_Exercise goal:_ Retype the entries below exactly, but begin at the line containing "Structural biologist: Promising: predicted" and end at the last line.

_Excerpted data:_

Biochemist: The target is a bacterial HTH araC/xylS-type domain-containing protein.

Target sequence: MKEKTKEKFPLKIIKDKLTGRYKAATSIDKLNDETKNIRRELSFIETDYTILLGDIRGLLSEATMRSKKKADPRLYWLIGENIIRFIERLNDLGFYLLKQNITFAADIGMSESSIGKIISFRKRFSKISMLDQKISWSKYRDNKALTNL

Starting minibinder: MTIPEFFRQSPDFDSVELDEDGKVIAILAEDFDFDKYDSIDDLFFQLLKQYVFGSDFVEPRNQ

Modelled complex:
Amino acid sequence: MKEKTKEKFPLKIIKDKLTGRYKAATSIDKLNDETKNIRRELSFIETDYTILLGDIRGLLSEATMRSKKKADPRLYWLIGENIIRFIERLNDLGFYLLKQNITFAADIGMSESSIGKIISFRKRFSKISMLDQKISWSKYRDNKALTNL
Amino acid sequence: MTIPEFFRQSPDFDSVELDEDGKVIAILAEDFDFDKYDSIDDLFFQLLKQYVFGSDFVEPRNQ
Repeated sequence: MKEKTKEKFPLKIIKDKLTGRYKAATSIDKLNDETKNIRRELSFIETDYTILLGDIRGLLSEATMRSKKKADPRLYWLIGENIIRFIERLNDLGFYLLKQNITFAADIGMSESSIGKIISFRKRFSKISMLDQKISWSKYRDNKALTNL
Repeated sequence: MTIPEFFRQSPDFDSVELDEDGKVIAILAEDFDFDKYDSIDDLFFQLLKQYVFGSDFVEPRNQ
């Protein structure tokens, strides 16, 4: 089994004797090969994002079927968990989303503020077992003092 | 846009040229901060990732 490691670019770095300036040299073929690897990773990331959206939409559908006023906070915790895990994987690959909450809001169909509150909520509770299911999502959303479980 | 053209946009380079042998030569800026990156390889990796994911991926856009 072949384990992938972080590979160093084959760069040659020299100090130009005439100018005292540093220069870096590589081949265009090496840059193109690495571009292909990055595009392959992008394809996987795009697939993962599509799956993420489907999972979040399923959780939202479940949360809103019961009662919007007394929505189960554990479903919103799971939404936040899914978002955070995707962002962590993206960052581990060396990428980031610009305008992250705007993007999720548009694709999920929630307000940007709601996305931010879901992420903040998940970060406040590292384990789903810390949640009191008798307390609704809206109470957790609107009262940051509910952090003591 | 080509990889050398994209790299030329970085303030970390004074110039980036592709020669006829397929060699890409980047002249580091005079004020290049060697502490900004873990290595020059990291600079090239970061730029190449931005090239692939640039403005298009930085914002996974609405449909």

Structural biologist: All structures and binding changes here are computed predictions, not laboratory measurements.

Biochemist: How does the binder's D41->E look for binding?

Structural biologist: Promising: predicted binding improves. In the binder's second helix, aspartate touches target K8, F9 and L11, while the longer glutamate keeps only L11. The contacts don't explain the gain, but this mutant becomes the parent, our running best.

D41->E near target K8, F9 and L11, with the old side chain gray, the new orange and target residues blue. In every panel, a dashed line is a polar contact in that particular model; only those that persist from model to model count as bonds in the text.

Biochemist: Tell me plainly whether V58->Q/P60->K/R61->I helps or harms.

_Answer:_
Structural biologist: Promising: predicted binding improves. In the binder's second helix, aspartate touches target K8, F9 and L11, while the longer glutamate keeps only L11. The contacts don't explain the gain, but this mutant becomes the parent, our running best.

D41->E near target K8, F9 and L11, with the old side chain gray, the new orange and target residues blue. In every panel, a dashed line is a polar contact in that particular model; only those that persist from model to model count as bonds in the text.

Biochemist: Tell me plainly whether V58->Q/P60->K/R61->I helps or harms.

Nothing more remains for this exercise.